The best way to tame an epic is to make it socially useful. Devdutt Pattanaik, who records videos for the show’s website offering his own readings of the episodes, is also the Chief Belief Officer of the Future Group corporation. On his website, Pattanaik wrote that his role was “to draw attention to this invisible cultural lever [belief] that shapes our decisions.” Presumably, if you uncover how belief works, you will have a window into the minds of consumers. Pattanaik’s job title, like the new Mahabharat, espouses a post-liberalisation faith in the direct monetisation of belief. Belief, they indicate, makes your desires readable to the market. And Krishna has the solutions to better manage your business.
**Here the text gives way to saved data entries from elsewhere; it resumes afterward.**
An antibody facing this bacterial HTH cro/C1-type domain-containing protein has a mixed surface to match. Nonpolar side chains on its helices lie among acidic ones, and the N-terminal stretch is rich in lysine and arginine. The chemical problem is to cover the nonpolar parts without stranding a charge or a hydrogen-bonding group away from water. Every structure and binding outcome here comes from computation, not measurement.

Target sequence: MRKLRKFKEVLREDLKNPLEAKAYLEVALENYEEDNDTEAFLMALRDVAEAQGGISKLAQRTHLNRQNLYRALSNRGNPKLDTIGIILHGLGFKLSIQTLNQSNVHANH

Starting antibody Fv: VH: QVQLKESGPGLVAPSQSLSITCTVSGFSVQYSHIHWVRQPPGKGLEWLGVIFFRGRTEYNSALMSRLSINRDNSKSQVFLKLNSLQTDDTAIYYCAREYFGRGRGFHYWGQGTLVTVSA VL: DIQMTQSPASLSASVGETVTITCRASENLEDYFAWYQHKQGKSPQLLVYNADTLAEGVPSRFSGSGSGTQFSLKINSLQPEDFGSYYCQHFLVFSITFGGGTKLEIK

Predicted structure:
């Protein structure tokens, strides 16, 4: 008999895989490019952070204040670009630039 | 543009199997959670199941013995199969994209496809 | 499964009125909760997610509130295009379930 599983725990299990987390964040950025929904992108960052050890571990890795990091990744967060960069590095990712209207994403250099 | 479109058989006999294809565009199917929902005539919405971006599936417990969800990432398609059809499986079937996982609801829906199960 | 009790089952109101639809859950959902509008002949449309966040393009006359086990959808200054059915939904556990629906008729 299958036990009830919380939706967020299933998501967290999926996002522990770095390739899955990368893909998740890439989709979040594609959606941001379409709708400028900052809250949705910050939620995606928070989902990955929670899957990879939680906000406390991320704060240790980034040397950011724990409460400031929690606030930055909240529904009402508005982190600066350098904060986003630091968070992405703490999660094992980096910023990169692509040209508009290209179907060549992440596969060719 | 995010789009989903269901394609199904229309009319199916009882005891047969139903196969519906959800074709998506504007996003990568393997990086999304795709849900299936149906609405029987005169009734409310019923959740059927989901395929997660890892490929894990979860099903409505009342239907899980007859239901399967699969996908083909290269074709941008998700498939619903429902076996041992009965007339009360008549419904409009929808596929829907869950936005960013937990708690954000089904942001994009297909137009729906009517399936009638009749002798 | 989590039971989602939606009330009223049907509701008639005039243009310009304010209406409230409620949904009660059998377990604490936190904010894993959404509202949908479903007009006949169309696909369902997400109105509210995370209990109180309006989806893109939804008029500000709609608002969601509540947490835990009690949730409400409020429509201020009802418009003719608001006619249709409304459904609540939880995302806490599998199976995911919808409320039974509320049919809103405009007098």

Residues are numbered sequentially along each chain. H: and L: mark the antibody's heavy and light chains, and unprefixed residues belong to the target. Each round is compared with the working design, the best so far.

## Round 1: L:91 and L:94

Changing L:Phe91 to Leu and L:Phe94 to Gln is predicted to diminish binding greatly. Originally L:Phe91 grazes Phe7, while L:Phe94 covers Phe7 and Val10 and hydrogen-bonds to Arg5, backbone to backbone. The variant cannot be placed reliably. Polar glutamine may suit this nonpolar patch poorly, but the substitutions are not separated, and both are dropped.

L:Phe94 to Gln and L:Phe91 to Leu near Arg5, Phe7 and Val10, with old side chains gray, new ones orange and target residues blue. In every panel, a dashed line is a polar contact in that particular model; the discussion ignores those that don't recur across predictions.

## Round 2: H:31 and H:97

The acceptance for this television adaptation of the Mahabharata is further proof of a booming mythology industry. The search for the next Amish, whose Meluha trilogy of novels opened the floodgates for Hindu-tinted fantasy in Indian publishing, has spread far and wide. The bombastic Devon Ke Dev Mahadev, a soap about Shiva, is among the most popular television shows on air today. It’s increasingly hard to recall what children under the age of five watched or even thought about before the highly popular animation series Chota Bheem. Toy shops are full of card and board games based on the epics, or their pop spin-offs. The convergence of mythology, self-help and business management, which has been long in the making, is now set in stone.
To watch the advice-dispensing, bunny-caressing Krishna is to witness the continued “cute-ification”—the transformation of self-doubt into self-satisfaction—of our epics. It is a reminder that within the bounds of the cute often lies the scary. Here is one more difference between the 2013 Mahabharat and the previous versions. The new show creaks under the weight of its Sanskritised Hindi, and the Pandavas and Kauravas are depicted openly wearing their sacred threads, lest we forget their caste-Hindu status. Given all this, it is hardly surprising that the Mahabharat of our time is one that offers us a generous side of life advice. We get the Mahabharat we deserve.